▶ **Your instructions**
Check each line of the material that follows, and copy those holding the string "residues".

▶ **Exercise materials**
┌──
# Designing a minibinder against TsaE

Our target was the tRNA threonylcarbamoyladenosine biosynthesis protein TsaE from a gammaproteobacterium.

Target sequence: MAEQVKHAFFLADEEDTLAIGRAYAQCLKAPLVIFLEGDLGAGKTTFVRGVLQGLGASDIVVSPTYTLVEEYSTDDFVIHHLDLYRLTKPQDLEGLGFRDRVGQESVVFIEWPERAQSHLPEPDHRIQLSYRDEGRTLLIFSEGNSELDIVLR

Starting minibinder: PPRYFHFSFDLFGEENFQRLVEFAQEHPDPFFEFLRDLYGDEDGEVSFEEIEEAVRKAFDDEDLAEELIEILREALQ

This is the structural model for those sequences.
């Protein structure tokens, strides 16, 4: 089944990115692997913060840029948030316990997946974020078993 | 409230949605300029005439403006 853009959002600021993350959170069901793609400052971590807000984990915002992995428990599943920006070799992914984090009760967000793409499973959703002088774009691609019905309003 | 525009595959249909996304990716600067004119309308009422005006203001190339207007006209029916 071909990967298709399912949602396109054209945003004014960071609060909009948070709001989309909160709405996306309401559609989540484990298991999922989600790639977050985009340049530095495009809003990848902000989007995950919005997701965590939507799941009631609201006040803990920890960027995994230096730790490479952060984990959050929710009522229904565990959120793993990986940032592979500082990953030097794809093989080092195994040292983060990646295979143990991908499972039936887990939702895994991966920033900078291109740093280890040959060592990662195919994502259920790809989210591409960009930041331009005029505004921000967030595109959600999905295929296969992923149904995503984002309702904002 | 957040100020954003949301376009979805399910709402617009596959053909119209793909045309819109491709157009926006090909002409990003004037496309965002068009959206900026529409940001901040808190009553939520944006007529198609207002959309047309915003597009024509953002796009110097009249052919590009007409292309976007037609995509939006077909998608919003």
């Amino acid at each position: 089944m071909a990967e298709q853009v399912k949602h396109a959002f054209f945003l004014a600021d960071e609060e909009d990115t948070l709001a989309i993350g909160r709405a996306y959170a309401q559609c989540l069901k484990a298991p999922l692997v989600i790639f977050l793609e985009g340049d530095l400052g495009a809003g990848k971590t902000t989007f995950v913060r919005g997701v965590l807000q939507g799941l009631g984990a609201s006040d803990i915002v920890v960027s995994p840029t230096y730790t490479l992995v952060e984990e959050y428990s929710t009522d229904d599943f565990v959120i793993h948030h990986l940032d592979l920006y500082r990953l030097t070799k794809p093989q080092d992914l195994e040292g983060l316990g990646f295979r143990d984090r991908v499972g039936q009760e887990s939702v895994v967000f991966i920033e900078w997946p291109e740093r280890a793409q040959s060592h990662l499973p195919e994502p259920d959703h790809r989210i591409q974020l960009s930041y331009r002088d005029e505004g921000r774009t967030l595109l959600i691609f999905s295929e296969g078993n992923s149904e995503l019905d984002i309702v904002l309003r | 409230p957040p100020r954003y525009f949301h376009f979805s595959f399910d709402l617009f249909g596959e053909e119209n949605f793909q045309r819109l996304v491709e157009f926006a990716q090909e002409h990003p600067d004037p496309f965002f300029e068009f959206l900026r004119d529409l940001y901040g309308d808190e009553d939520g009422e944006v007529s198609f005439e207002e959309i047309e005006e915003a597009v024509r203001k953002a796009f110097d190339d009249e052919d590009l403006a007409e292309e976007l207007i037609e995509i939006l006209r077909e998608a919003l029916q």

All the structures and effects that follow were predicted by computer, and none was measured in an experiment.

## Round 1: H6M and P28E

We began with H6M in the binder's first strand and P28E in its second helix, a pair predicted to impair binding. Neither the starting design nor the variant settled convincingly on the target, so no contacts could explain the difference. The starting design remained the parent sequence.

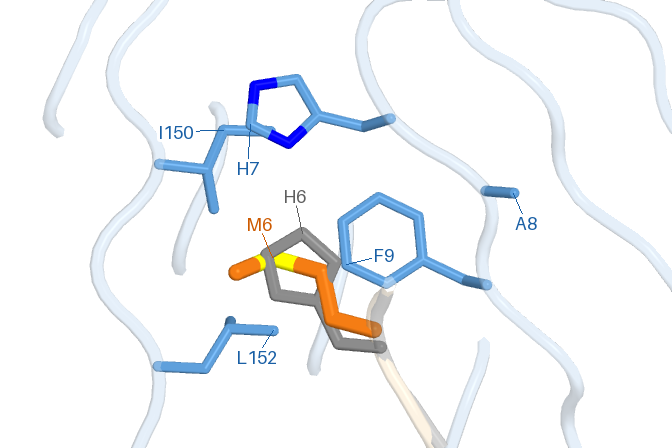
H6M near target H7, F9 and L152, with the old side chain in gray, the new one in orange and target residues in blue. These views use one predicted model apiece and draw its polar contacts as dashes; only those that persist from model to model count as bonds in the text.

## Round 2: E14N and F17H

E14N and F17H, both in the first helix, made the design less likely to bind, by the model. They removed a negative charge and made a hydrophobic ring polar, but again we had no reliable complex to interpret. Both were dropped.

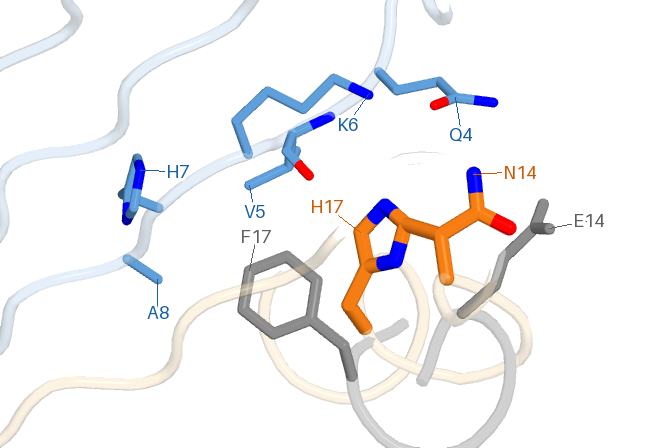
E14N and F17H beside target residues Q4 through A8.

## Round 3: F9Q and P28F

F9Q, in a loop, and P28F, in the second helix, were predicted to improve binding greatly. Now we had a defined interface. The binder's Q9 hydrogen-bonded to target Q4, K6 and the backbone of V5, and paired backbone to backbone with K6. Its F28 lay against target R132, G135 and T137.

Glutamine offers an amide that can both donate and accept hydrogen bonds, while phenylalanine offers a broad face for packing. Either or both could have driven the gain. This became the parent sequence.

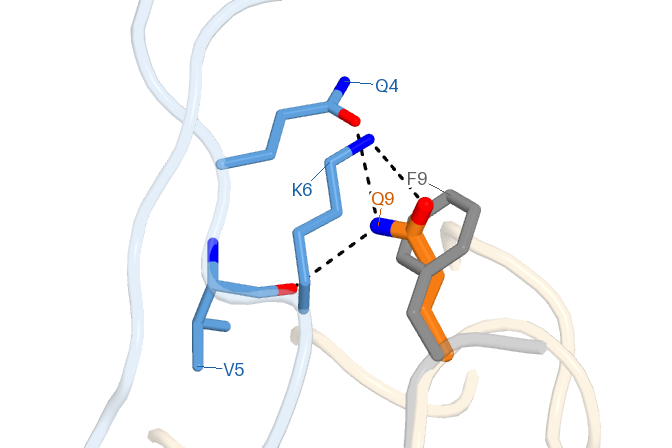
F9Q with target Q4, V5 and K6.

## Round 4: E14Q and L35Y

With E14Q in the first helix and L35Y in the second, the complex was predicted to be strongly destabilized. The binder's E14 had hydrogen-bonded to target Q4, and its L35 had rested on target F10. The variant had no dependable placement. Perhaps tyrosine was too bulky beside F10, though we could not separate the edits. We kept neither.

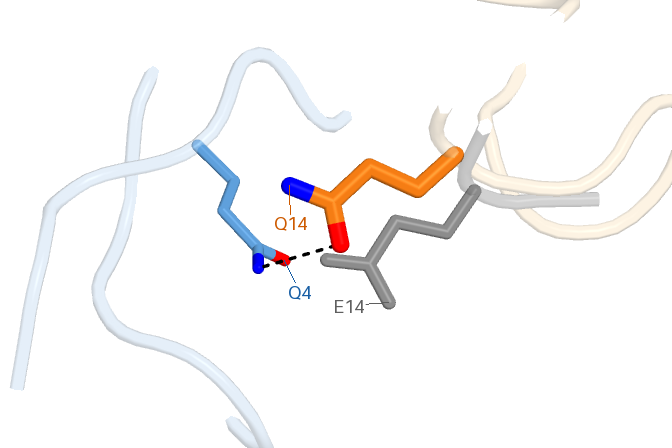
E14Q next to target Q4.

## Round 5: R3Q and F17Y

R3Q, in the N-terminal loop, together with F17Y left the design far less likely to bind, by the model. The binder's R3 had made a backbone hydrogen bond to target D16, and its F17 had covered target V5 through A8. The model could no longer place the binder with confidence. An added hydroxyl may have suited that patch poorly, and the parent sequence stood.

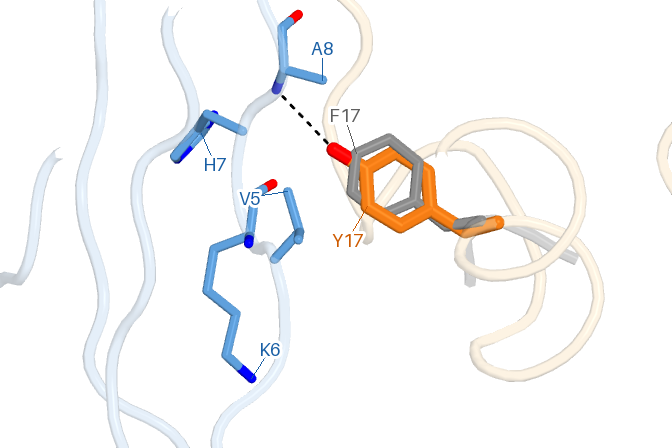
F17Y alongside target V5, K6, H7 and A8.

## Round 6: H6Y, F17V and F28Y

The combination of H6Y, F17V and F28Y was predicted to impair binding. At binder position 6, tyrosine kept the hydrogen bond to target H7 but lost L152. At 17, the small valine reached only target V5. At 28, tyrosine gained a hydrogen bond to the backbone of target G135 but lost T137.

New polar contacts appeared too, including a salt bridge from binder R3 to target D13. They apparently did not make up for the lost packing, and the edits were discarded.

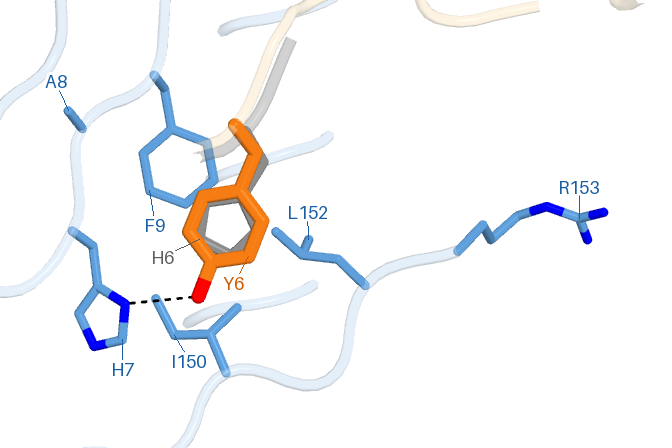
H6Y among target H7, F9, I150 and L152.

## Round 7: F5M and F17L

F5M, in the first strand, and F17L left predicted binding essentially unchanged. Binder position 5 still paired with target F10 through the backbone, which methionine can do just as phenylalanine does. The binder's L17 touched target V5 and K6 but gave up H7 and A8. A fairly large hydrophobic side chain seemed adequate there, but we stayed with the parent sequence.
└──
▶ **Answer below**
H6M near target H7, F9 and L152, with the old side chain in gray, the new one in orange and target residues in blue. These views use one predicted model apiece and draw its polar contacts as dashes; only those that persist from model to model count as bonds in the text.
E14N and F17H beside target residues Q4 through A8.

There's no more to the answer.